His suggestion was endorsed by CSA’s board and member’s council, a body made of the 13 provincial presidents. That means the only franchise competition which ran to conclusion in the 2019/20 summer was the Mzansi Super League (MSL), a twenty-over tournament which was won by the Paarl Rocks.
But, the fate of the MSL remains unclear, after CSA were unable to sell television rights for the first two editions of the tournament and footed the full bill, amounting to approximately R120 million (US$6.8 million) per year. ESPNcricinfo understands that the MSL is unlikely to take place if it continues to be a drain on CSA finances and that talks are ongoing in the current off-season to decide on the next steps.
So too is the search for sponsors after the country’s flagship four-day competition took place without a corporate backer for the second season in succession.

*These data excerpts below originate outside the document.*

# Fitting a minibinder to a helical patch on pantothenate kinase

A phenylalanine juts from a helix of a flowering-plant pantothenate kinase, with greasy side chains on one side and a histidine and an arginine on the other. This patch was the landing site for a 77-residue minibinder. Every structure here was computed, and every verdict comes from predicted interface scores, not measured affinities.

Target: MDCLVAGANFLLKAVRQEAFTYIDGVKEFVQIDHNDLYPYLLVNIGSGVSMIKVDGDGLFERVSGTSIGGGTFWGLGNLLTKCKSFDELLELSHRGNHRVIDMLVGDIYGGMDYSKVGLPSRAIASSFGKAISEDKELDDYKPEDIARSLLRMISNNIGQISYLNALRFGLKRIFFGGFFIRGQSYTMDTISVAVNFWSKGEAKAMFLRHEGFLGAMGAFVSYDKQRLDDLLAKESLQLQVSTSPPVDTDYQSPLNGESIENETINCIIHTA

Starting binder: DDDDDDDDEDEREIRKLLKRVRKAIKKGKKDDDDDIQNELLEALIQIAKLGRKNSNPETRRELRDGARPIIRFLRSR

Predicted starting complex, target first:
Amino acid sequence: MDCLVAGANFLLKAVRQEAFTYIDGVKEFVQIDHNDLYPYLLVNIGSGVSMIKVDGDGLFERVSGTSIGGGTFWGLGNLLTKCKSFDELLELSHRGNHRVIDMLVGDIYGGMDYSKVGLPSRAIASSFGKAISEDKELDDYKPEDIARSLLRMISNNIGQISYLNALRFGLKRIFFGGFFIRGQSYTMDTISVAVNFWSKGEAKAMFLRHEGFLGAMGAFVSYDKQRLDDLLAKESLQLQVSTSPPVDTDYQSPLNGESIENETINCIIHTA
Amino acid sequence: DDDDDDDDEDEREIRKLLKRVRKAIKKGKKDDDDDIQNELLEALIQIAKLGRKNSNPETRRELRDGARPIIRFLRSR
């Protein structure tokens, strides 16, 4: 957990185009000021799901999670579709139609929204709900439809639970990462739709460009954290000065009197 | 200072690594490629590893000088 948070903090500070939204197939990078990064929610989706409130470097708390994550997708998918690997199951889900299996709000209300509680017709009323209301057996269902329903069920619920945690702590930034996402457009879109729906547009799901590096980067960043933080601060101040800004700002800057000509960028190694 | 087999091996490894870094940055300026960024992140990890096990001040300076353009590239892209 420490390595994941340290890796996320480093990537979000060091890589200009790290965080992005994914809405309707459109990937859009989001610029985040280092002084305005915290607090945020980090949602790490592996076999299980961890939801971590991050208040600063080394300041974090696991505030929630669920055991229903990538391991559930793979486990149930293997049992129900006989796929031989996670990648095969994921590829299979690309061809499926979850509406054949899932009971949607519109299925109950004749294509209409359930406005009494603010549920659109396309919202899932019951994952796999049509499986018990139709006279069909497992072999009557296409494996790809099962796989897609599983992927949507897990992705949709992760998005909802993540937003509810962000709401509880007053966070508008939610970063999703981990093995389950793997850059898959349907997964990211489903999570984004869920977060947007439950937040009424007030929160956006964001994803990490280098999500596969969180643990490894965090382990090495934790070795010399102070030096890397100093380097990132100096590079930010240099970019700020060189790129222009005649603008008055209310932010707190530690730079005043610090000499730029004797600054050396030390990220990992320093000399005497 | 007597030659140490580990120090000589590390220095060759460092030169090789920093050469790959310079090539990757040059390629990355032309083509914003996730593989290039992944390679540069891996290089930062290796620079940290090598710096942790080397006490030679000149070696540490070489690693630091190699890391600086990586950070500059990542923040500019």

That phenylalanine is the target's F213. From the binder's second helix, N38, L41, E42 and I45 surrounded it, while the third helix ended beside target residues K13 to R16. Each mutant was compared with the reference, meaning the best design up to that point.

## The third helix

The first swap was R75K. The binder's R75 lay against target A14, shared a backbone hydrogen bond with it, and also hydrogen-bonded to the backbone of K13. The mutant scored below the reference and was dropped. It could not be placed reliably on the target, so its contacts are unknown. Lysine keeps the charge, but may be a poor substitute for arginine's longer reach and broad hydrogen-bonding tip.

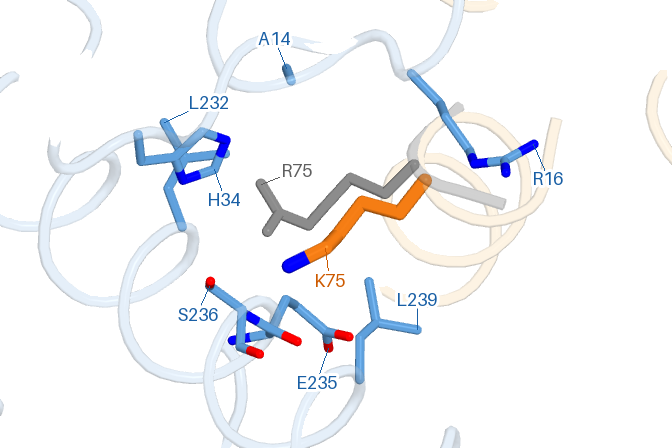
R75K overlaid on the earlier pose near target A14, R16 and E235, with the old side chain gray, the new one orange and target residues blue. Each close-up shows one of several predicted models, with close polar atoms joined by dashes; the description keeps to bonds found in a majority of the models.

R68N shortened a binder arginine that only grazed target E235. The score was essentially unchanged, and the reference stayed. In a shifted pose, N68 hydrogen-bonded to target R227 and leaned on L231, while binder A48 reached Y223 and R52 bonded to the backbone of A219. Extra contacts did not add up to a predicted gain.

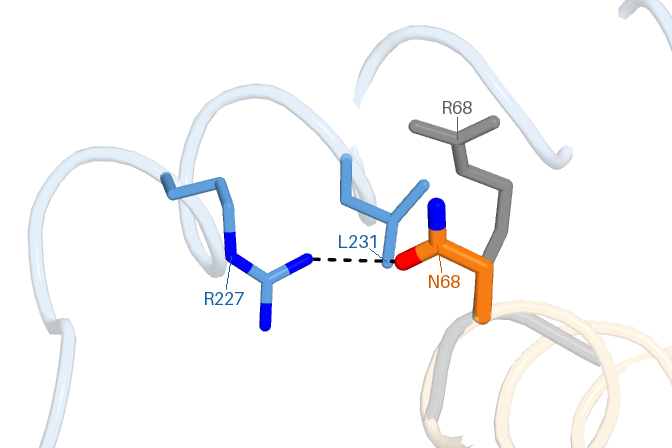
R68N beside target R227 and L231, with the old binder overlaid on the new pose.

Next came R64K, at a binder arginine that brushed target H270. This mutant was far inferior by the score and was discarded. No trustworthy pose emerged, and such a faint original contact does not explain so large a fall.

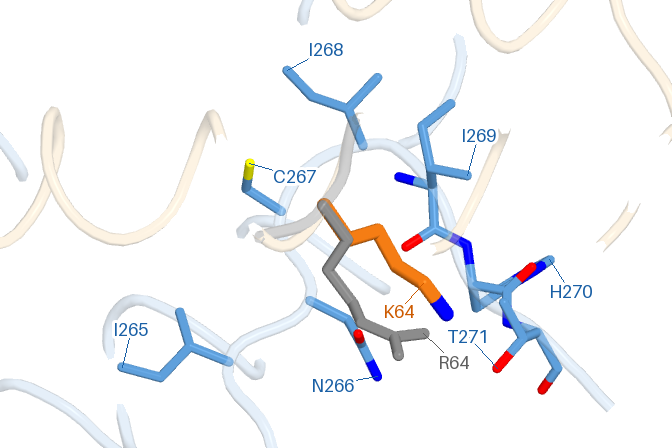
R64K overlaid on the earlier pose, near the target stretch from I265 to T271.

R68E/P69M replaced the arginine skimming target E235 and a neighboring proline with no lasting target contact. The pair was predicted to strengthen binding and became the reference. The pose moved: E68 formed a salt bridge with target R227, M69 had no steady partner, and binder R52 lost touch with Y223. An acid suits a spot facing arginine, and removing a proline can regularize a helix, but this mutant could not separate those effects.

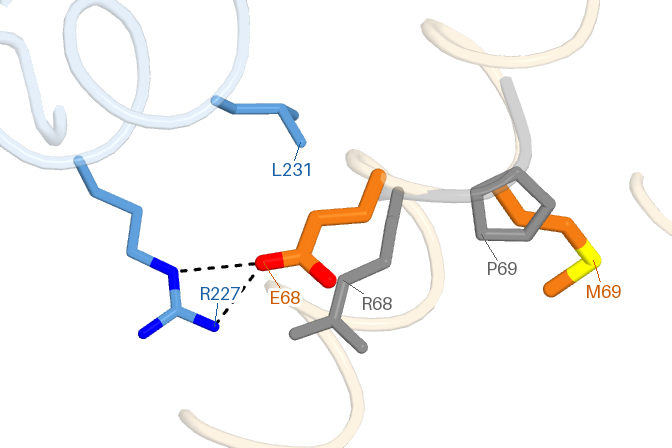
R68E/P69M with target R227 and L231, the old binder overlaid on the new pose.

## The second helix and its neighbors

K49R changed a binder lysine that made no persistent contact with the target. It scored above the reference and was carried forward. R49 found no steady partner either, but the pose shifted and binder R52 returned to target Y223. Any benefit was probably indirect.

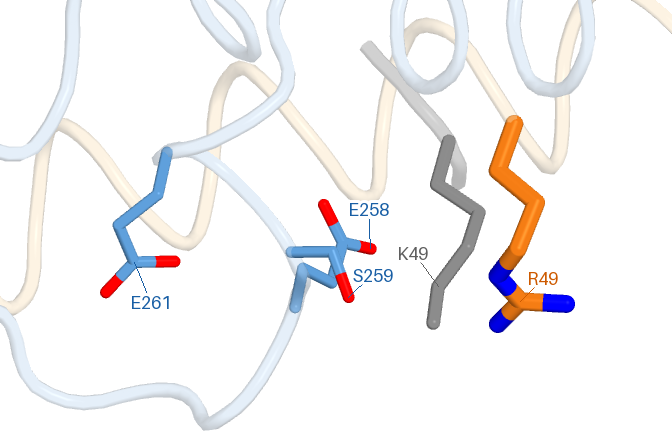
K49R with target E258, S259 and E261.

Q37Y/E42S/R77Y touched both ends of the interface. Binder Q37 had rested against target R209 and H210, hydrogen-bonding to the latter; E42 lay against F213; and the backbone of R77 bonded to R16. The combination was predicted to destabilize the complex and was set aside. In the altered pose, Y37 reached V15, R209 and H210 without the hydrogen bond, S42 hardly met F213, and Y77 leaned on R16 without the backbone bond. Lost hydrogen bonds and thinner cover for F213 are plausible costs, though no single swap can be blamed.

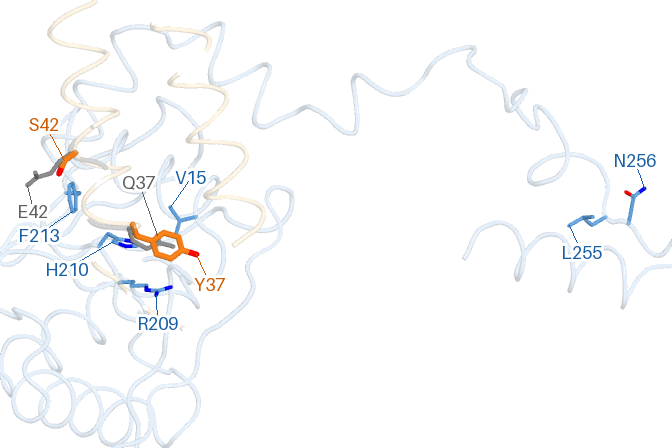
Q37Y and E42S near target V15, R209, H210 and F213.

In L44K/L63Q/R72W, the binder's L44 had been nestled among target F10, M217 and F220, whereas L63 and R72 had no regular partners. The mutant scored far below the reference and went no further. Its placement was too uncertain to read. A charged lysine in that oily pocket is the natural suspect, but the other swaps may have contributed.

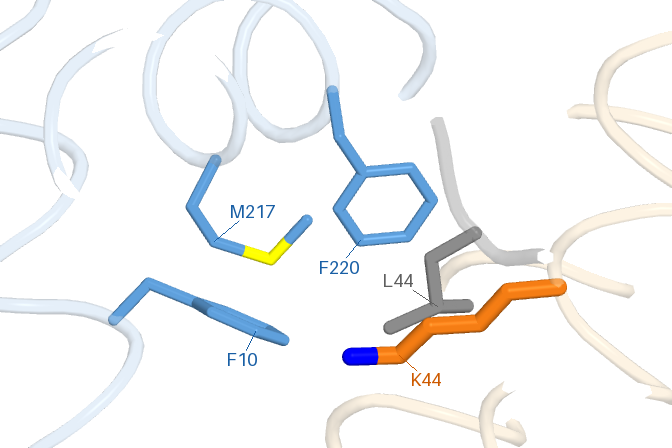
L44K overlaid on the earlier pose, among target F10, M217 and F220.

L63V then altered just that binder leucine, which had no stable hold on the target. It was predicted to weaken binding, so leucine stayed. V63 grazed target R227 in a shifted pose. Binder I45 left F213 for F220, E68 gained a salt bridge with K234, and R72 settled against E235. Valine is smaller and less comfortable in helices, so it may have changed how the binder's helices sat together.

Eight out of the 10 rounds of matches were played this season and the Johannesburg-based Lions remain champions of the format, despite losing their head coach Enoch Nkwe to the national side in September 2019.
Nkwe, who now works as South Africa’s assistant coach, was succeeded by Wandile Gwazu at the Lions, who has enjoyed a successful first season. His team won four of their eight matches, double the number of victories of any other franchise, and finished 8.46 points above their neighbours, the Titans.
The one-day cup, which was scheduled to have playoffs last week and the final at the weekend, finished before it reached the crunch stage. The Dolphins were on top with seven out of 10 victories. Their successful campaign also came under a new coach with one-time Test opener Imraan Khan in charge for the first time. They will be awarded 40% of the prize money, sponsored by financial services company Momentum, with the rest split 30-15-15 between the other three teams who would have played in the semi-finals, the Lions, Warriors and Knights.
At provincial level, the first-class three-day competition and provincial one-day cup titles have been awarded jointly to the two teams that finished on top of the respective pools. Easterns (Pool A) and Kwa-Zulu Natal (Pool B) share the three-day cup and Free State (Pool A) and Northern Cape are joint one-day cup winners. Easterns, however, did not actually end the season on top of the table but played one fewer match than their rivals and earned the victory through an average points calculation.
“This is undoubtedly the fairest way to decide the various winners, Smith said. “In the provincial competitions where some teams have played more games than others, we have taken the average number of points per game to decide on final log positions.”
The women’s provincial T20 league was won by Western Province, who finished on top of the “Top 6,” group with seven victories from eight matches. They missed out on the fifty-over competition title by one point, after finishing behind North West, who claimed the cup.